What is needed:
Beneath this task are records; state how many of their lines hold the word "call", and nothing else.

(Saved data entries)

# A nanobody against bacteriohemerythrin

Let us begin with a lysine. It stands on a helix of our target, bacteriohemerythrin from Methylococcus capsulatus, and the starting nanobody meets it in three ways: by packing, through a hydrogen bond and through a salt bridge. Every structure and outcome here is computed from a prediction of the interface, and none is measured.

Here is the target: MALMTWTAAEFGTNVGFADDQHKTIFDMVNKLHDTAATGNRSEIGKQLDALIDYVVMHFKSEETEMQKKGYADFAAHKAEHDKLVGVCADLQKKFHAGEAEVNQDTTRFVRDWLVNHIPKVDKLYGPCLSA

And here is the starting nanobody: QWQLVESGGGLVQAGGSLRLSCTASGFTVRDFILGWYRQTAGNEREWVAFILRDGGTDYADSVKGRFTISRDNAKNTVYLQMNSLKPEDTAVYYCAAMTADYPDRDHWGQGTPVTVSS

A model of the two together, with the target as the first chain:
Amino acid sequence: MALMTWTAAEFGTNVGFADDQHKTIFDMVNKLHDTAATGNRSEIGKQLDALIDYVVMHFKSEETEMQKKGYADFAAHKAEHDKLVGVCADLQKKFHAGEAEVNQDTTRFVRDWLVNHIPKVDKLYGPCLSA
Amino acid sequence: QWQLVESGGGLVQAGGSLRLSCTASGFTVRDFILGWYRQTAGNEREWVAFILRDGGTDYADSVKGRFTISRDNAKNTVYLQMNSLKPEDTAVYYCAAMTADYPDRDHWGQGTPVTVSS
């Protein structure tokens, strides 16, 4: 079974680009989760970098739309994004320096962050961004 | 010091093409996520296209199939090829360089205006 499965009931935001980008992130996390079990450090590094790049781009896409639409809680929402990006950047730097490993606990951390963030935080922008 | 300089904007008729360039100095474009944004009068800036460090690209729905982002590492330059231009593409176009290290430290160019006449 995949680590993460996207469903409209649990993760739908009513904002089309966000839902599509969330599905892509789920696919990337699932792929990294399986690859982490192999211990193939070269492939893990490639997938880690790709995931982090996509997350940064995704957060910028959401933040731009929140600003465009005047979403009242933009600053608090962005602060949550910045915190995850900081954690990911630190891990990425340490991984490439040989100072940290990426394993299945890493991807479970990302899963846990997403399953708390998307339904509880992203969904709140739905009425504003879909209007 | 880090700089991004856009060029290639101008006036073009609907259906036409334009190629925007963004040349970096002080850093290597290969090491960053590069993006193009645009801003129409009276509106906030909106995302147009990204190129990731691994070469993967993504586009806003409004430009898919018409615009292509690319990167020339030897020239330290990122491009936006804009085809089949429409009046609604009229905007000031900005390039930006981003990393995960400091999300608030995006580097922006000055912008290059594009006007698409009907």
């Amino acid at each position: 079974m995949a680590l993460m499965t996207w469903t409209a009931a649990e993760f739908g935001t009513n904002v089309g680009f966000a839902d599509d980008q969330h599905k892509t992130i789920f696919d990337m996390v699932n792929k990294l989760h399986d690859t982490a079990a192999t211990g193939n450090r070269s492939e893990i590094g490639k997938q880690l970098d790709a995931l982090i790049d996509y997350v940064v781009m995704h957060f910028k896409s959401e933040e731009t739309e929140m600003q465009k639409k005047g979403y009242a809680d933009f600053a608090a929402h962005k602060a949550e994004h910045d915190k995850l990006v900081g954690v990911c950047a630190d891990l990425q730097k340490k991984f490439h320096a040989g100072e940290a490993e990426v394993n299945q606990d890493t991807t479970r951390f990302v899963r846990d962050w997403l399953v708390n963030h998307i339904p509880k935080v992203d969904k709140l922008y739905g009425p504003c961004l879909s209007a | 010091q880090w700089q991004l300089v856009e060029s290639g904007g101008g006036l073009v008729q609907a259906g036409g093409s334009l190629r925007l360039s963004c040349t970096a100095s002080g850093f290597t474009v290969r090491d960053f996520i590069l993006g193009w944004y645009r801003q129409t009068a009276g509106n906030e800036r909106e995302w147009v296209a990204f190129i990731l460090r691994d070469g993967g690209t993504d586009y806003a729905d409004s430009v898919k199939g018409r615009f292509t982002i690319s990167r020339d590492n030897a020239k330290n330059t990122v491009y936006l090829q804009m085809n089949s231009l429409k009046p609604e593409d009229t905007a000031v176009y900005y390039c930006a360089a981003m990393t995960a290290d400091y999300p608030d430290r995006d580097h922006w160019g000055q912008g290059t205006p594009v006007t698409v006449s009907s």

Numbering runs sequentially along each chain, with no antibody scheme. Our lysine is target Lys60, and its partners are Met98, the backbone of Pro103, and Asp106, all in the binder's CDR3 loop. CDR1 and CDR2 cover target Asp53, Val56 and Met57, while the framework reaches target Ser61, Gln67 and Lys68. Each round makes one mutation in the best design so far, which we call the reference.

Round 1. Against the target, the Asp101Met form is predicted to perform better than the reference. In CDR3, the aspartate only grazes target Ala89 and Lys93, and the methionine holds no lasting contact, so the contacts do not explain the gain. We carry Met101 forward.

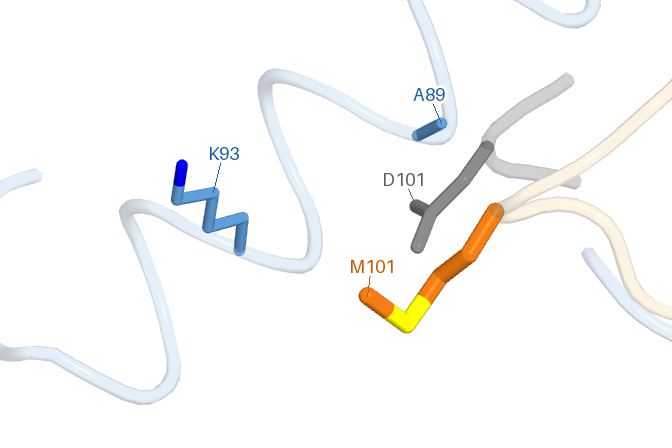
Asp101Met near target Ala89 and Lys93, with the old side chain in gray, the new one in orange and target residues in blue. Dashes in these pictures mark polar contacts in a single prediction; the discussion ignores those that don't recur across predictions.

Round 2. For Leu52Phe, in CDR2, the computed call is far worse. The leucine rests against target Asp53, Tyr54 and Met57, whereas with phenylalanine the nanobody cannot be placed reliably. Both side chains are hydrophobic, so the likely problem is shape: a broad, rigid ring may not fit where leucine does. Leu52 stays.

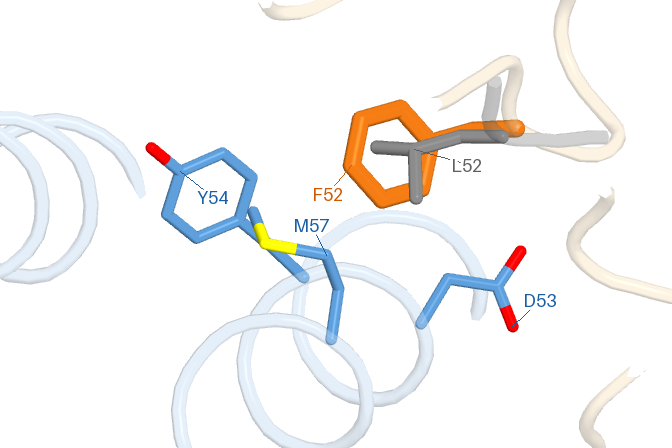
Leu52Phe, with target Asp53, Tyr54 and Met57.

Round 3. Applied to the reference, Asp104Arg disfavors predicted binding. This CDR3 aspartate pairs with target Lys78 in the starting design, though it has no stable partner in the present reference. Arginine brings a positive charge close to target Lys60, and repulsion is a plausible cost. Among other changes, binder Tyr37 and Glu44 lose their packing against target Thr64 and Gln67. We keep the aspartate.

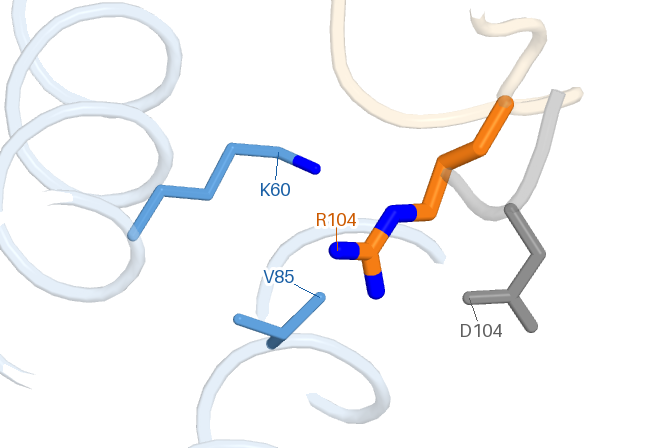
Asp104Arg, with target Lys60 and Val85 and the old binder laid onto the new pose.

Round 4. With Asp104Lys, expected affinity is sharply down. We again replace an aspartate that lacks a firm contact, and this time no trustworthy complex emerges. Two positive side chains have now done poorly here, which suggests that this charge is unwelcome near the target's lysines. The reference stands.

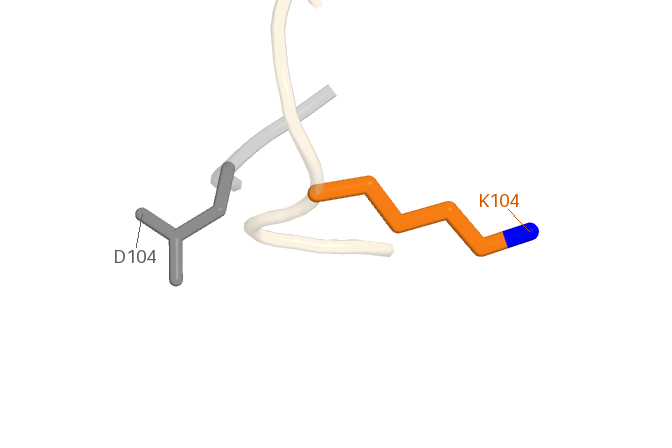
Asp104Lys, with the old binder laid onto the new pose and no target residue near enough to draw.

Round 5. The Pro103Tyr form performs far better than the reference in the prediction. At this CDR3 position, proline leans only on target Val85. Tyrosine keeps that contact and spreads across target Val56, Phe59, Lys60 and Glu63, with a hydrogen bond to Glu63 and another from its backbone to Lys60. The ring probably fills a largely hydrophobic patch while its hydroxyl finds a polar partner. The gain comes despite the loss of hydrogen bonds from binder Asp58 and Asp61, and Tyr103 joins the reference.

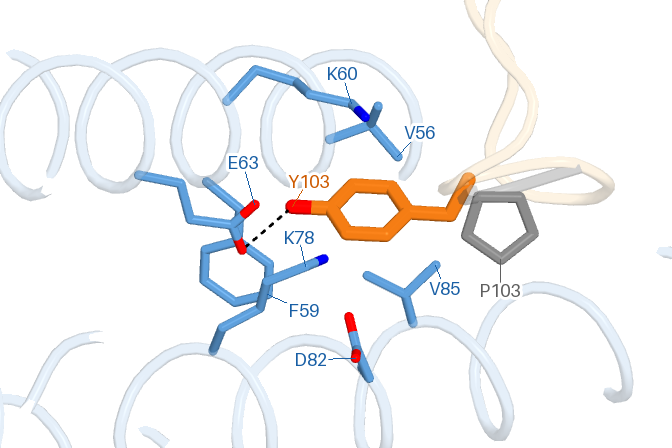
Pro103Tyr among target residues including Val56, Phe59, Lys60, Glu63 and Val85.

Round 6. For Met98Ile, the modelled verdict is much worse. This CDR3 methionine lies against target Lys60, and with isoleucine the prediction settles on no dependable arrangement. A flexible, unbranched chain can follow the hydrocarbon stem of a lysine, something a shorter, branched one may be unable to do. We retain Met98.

Your response:
2